Had 3 weeks of excessive workload due to others being absent & I've got the most flexible skills base (actually got thanked for my efforts). Got a bit low by Saturday gone, but cheered up because I was going out for the day with 2 of my best friends (one who has just found out he's getting divorced & the idea was to cheer him up - well I stopped him worrying so much if that counts).

Got to about 20:30 & I just switched off & they noticed immediately (don't know what the trigger was yet ...maybe just tired).

Anyway, they know that I was abused & one knew a bit more of the story than the other. They steered me towards a quiet pub & insisted that I needed to clear my head & tell them more of what had happened to me (they did this in a very encouraging way). It's something that I have wanted to do for the last few months. They let me take my time & I gave them the works.

I felt such relief as I hadn't even told my therapist the full details - I nearly created two murderers.
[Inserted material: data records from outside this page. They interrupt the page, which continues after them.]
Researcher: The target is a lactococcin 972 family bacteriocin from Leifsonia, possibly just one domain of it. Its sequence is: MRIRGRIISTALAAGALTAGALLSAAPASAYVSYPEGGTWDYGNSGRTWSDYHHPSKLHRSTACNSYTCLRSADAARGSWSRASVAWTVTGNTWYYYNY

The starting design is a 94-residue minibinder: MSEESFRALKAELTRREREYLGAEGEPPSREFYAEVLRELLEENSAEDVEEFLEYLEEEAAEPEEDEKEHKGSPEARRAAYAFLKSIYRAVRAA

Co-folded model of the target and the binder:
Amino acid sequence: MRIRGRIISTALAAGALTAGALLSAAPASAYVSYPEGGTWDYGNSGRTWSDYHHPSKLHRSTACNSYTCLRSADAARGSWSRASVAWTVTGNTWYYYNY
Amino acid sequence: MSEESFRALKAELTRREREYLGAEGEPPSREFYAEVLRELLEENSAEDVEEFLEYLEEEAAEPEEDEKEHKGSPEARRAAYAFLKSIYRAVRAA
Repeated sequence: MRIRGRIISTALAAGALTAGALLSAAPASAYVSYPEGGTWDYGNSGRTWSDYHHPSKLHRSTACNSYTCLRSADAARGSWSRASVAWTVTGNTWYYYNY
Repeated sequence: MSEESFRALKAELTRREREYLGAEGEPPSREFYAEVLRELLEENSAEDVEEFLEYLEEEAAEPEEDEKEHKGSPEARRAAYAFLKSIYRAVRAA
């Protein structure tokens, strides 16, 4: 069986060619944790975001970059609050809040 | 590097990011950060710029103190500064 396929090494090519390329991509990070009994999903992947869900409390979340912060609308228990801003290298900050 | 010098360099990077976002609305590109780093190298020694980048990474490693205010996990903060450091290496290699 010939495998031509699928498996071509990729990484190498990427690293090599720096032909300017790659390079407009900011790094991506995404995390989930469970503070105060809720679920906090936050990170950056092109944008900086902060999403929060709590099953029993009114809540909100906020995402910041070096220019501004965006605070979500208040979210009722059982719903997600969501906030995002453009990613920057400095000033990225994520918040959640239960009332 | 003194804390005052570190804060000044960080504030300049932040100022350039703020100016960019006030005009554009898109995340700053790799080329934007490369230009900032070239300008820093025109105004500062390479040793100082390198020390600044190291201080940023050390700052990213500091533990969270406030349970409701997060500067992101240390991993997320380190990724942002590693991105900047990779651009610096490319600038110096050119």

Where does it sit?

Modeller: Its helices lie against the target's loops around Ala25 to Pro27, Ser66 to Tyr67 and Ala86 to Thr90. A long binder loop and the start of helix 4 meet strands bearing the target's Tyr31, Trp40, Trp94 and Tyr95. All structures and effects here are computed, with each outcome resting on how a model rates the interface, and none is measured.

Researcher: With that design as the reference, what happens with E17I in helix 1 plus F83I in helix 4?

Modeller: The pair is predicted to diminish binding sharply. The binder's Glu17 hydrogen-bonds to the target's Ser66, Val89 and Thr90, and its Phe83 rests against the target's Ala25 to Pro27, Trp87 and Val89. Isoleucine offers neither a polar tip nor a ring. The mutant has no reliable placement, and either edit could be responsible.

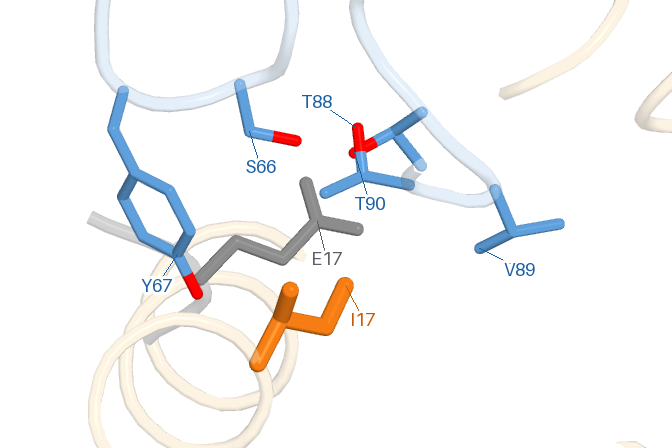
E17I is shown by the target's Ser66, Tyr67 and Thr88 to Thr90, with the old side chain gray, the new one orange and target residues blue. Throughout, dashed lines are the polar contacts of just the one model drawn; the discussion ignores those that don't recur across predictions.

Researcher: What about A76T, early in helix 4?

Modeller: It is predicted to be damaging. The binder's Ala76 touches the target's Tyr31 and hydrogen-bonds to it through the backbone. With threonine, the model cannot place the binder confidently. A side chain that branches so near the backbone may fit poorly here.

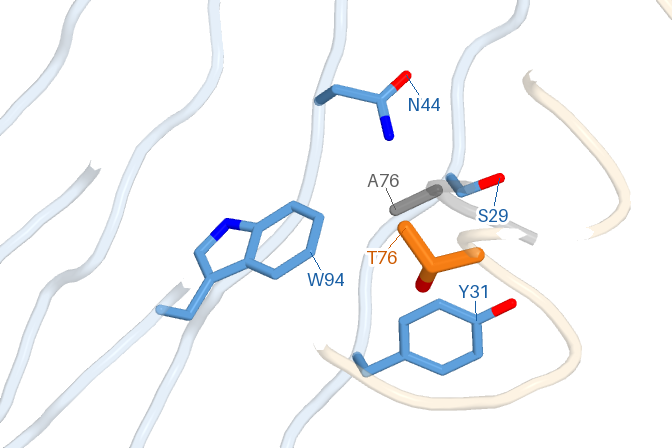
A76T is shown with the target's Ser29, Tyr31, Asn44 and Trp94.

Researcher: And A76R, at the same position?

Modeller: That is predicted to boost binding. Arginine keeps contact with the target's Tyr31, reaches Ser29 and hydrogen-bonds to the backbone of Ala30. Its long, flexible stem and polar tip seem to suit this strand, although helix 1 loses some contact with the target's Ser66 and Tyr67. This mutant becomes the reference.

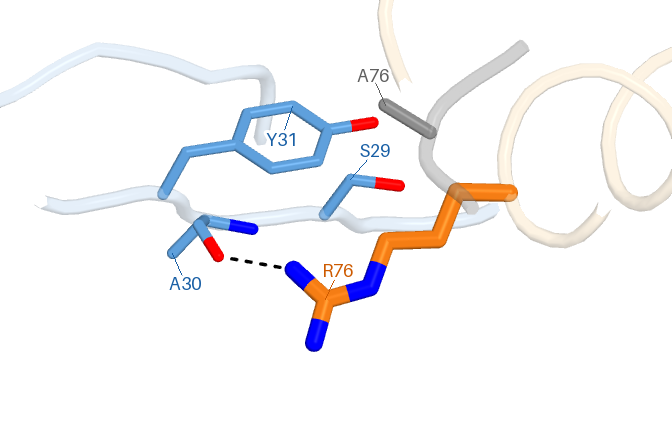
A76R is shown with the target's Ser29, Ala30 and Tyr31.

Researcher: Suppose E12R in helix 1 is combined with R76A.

They really want to help me to purge this stuff from my mind.

Sunday - I felt a bit shellshocked & had the weirdest dreams that night.
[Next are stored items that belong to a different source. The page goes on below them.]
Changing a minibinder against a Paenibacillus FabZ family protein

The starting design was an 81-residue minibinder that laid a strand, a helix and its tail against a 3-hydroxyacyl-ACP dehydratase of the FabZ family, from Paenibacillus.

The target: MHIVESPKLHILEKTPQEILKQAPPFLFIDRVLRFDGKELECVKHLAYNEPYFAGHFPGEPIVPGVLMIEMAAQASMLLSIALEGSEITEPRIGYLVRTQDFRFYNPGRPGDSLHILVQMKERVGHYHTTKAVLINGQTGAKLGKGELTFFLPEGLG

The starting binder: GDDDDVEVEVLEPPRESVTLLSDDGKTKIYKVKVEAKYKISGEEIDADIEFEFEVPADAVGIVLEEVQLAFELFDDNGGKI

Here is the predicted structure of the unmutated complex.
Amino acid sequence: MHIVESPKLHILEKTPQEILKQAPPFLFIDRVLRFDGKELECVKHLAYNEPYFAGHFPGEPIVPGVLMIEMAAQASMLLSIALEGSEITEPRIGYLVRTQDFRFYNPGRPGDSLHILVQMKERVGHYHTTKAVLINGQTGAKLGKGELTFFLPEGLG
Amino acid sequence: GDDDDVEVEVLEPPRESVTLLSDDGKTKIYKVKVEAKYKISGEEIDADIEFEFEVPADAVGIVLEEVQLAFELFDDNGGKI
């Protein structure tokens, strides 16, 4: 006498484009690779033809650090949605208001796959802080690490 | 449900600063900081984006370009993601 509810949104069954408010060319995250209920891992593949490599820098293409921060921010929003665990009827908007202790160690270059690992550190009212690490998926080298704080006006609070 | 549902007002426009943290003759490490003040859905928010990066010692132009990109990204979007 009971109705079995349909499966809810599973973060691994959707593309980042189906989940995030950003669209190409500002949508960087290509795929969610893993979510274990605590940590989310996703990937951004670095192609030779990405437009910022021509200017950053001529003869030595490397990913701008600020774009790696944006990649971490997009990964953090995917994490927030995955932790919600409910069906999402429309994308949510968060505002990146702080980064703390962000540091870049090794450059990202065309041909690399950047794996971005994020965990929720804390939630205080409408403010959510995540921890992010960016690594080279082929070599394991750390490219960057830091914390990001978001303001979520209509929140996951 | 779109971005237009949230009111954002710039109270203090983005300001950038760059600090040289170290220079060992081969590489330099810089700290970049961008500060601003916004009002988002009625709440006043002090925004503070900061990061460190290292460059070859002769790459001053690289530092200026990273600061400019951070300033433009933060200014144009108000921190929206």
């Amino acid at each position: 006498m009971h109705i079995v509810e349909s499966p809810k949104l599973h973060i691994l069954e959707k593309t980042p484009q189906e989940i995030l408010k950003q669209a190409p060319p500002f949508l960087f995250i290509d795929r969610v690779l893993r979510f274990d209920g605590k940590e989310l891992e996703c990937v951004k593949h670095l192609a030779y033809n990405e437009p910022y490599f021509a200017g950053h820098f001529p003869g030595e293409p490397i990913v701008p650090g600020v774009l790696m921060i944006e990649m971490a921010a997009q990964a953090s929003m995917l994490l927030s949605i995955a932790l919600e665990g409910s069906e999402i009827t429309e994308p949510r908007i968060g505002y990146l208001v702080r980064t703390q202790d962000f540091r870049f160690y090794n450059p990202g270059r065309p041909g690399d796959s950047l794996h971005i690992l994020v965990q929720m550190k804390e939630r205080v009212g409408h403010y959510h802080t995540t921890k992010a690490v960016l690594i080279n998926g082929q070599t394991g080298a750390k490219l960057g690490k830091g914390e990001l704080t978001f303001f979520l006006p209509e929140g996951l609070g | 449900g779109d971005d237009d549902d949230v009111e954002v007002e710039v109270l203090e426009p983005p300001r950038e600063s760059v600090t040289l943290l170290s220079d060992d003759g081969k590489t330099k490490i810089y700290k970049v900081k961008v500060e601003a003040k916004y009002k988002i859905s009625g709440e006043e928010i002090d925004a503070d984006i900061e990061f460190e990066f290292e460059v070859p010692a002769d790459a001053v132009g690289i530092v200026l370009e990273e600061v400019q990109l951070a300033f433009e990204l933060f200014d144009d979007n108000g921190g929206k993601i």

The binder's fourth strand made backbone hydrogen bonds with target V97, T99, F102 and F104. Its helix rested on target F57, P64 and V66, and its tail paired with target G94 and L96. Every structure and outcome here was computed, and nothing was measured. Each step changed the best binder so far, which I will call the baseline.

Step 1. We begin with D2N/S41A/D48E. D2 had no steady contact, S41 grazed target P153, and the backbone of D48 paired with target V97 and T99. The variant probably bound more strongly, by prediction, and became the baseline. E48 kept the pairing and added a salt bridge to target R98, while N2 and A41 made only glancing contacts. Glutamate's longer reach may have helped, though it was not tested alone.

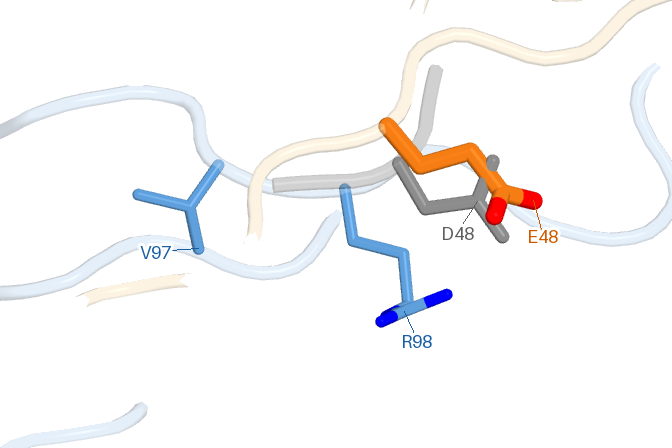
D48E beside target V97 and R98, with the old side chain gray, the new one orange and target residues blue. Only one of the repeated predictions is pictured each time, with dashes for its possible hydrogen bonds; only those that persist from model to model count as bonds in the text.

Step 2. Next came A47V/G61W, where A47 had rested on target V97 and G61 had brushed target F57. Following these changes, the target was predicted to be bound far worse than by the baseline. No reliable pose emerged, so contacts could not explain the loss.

Now I am feeling strong again & 'clean for once'. I've tidied up & cleared the ironing pile (a miracle)- the height of my ironing pile is like a barometer of my state of mind.

One thing that I have decided to do is go back to the three places that I remember being abused & try to create some more positive memories there.

I am taking my inner child with me (he loved the magic of the countryside) & I'm going to plant Forget-Me-Nots at The Quarry, On the site of the Old Pig Farm and next to The Railway Water Pump. I am going to do it this weekend coming what I am doing is laying a living tribute to 12 year old me - I hope that when I think of those places in future, I can picture something beautiful growing in those hellish places, rather than remembering only negative thoughts.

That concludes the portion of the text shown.